Task input
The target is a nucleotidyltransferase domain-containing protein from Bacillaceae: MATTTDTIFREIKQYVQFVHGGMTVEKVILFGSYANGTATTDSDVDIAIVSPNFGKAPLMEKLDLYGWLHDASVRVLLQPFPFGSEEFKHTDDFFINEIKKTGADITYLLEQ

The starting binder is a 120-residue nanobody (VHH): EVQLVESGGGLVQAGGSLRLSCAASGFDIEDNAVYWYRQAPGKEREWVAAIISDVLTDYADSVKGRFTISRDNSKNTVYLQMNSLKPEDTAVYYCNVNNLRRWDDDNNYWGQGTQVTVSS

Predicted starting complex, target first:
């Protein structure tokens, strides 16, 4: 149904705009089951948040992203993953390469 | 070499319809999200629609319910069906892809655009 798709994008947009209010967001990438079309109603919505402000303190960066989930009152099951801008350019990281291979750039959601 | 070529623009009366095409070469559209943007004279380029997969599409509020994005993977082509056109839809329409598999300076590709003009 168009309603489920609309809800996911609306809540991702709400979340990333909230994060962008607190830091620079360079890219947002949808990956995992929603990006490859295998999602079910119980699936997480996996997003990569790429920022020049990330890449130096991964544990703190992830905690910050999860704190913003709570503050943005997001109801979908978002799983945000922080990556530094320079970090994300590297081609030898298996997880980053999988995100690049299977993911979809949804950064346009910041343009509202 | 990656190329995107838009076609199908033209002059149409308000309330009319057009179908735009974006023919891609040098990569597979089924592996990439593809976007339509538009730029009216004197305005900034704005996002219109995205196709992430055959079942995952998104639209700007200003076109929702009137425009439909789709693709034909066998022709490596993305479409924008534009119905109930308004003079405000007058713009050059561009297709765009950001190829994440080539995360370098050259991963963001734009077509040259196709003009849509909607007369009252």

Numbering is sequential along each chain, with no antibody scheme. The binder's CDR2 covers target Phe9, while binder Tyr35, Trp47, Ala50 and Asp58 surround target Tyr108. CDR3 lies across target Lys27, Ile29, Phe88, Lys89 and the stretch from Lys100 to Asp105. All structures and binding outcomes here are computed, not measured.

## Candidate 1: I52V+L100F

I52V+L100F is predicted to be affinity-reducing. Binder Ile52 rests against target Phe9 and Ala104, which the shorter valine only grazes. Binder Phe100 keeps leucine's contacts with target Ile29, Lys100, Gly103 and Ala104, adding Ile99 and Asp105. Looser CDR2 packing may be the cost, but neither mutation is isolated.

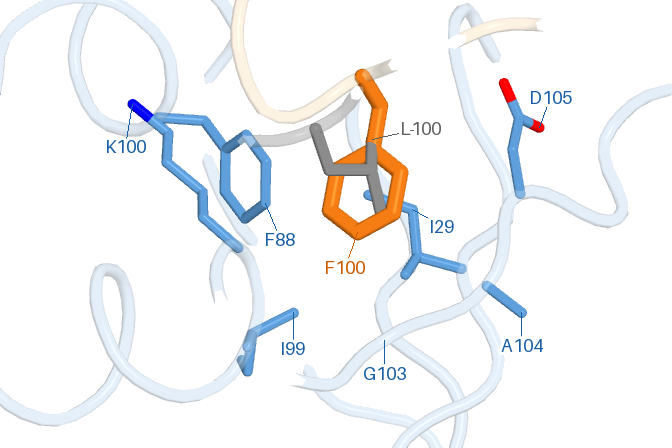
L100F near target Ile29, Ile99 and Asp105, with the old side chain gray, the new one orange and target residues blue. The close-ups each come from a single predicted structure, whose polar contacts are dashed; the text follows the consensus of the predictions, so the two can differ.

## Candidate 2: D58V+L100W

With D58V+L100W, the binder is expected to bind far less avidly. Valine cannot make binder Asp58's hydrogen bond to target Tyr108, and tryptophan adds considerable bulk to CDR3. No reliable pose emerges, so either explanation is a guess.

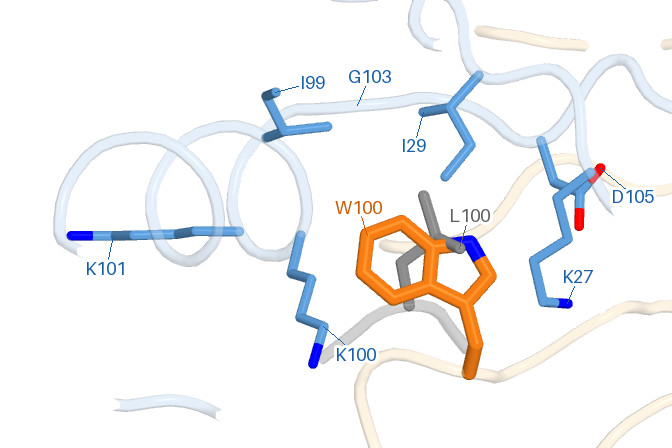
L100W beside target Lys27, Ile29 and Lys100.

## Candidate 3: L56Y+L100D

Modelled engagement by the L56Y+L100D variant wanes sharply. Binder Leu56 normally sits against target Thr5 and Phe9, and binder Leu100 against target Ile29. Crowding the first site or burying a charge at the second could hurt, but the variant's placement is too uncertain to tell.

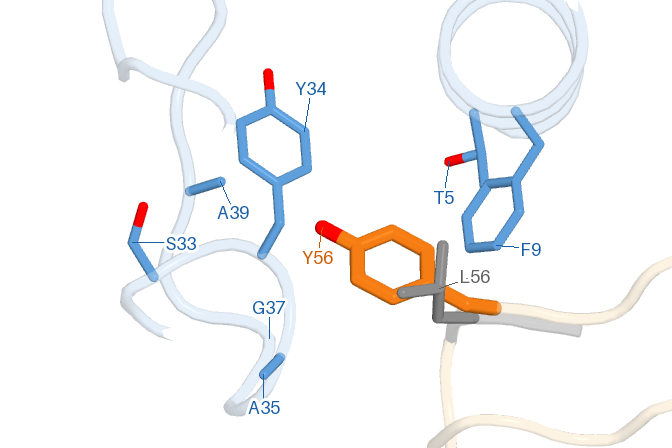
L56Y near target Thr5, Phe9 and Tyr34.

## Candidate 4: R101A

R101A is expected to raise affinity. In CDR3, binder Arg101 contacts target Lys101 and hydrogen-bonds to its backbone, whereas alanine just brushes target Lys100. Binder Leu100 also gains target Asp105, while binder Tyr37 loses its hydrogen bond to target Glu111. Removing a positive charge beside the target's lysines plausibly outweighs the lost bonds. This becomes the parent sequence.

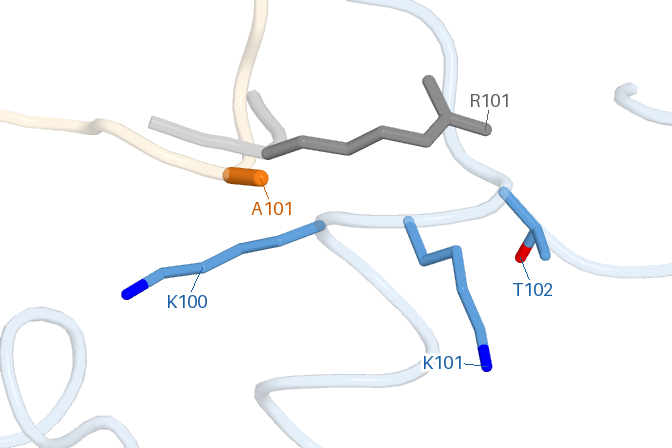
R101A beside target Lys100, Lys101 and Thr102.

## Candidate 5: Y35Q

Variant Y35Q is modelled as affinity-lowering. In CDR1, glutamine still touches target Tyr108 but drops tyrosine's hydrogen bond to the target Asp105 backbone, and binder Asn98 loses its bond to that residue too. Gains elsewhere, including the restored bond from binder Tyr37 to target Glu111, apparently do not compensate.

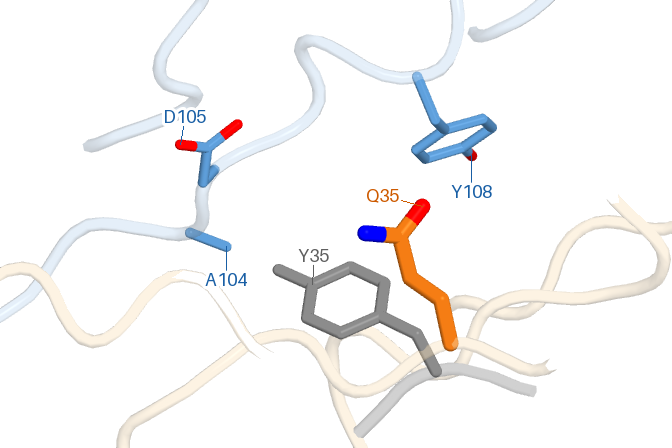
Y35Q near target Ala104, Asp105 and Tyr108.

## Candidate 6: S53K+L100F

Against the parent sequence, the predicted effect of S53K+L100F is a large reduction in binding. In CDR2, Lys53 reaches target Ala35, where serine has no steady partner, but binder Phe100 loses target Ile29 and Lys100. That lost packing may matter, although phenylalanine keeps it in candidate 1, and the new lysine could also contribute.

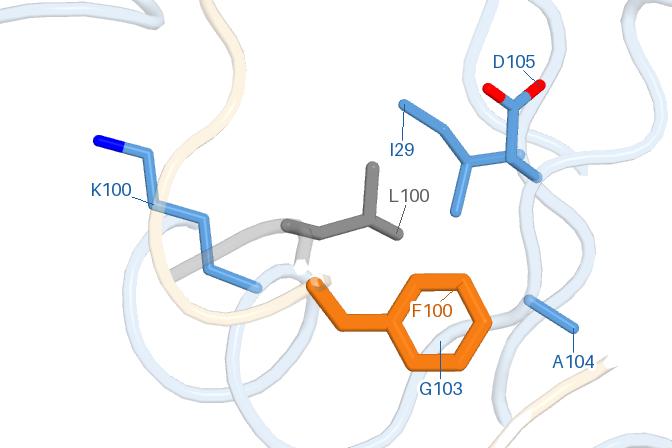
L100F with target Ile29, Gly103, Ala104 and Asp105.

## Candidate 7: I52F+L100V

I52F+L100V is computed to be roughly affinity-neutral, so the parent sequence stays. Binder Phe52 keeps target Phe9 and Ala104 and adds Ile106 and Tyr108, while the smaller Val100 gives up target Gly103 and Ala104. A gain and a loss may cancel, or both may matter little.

Instructions to follow
The listing above is to be set down word for word, without its images.

Solution
The target is a nucleotidyltransferase domain-containing protein from Bacillaceae: MATTTDTIFREIKQYVQFVHGGMTVEKVILFGSYANGTATTDSDVDIAIVSPNFGKAPLMEKLDLYGWLHDASVRVLLQPFPFGSEEFKHTDDFFINEIKKTGADITYLLEQ

The starting binder is a 120-residue nanobody (VHH): EVQLVESGGGLVQAGGSLRLSCAASGFDIEDNAVYWYRQAPGKEREWVAAIISDVLTDYADSVKGRFTISRDNSKNTVYLQMNSLKPEDTAVYYCNVNNLRRWDDDNNYWGQGTQVTVSS

Predicted starting complex, target first:
């Protein structure tokens, strides 16, 4: 149904705009089951948040992203993953390469 | 070499319809999200629609319910069906892809655009 798709994008947009209010967001990438079309109603919505402000303190960066989930009152099951801008350019990281291979750039959601 | 070529623009009366095409070469559209943007004279380029997969599409509020994005993977082509056109839809329409598999300076590709003009 168009309603489920609309809800996911609306809540991702709400979340990333909230994060962008607190830091620079360079890219947002949808990956995992929603990006490859295998999602079910119980699936997480996996997003990569790429920022020049990330890449130096991964544990703190992830905690910050999860704190913003709570503050943005997001109801979908978002799983945000922080990556530094320079970090994300590297081609030898298996997880980053999988995100690049299977993911979809949804950064346009910041343009509202 | 990656190329995107838009076609199908033209002059149409308000309330009319057009179908735009974006023919891609040098990569597979089924592996990439593809976007339509538009730029009216004197305005900034704005996002219109995205196709992430055959079942995952998104639209700007200003076109929702009137425009439909789709693709034909066998022709490596993305479409924008534009119905109930308004003079405000007058713009050059561009297709765009950001190829994440080539995360370098050259991963963001734009077509040259196709003009849509909607007369009252």

Numbering is sequential along each chain, with no antibody scheme. The binder's CDR2 covers target Phe9, while binder Tyr35, Trp47, Ala50 and Asp58 surround target Tyr108. CDR3 lies across target Lys27, Ile29, Phe88, Lys89 and the stretch from Lys100 to Asp105. All structures and binding outcomes here are computed, not measured.

## Candidate 1: I52V+L100F

I52V+L100F is predicted to be affinity-reducing. Binder Ile52 rests against target Phe9 and Ala104, which the shorter valine only grazes. Binder Phe100 keeps leucine's contacts with target Ile29, Lys100, Gly103 and Ala104, adding Ile99 and Asp105. Looser CDR2 packing may be the cost, but neither mutation is isolated.

L100F near target Ile29, Ile99 and Asp105, with the old side chain gray, the new one orange and target residues blue. The close-ups each come from a single predicted structure, whose polar contacts are dashed; the text follows the consensus of the predictions, so the two can differ.

## Candidate 2: D58V+L100W

With D58V+L100W, the binder is expected to bind far less avidly. Valine cannot make binder Asp58's hydrogen bond to target Tyr108, and tryptophan adds considerable bulk to CDR3. No reliable pose emerges, so either explanation is a guess.

L100W beside target Lys27, Ile29 and Lys100.

## Candidate 3: L56Y+L100D

Modelled engagement by the L56Y+L100D variant wanes sharply. Binder Leu56 normally sits against target Thr5 and Phe9, and binder Leu100 against target Ile29. Crowding the first site or burying a charge at the second could hurt, but the variant's placement is too uncertain to tell.

L56Y near target Thr5, Phe9 and Tyr34.

## Candidate 4: R101A

R101A is expected to raise affinity. In CDR3, binder Arg101 contacts target Lys101 and hydrogen-bonds to its backbone, whereas alanine just brushes target Lys100. Binder Leu100 also gains target Asp105, while binder Tyr37 loses its hydrogen bond to target Glu111. Removing a positive charge beside the target's lysines plausibly outweighs the lost bonds. This becomes the parent sequence.

R101A beside target Lys100, Lys101 and Thr102.

## Candidate 5: Y35Q

Variant Y35Q is modelled as affinity-lowering. In CDR1, glutamine still touches target Tyr108 but drops tyrosine's hydrogen bond to the target Asp105 backbone, and binder Asn98 loses its bond to that residue too. Gains elsewhere, including the restored bond from binder Tyr37 to target Glu111, apparently do not compensate.

Y35Q near target Ala104, Asp105 and Tyr108.

## Candidate 6: S53K+L100F

Against the parent sequence, the predicted effect of S53K+L100F is a large reduction in binding. In CDR2, Lys53 reaches target Ala35, where serine has no steady partner, but binder Phe100 loses target Ile29 and Lys100. That lost packing may matter, although phenylalanine keeps it in candidate 1, and the new lysine could also contribute.

L100F with target Ile29, Gly103, Ala104 and Asp105.

## Candidate 7: I52F+L100V

I52F+L100V is computed to be roughly affinity-neutral, so the parent sequence stays. Binder Phe52 keeps target Phe9 and Ala104 and adds Ile106 and Tyr108, while the smaller Val100 gives up target Gly103 and Ala104. A gain and a loss may cancel, or both may matter little.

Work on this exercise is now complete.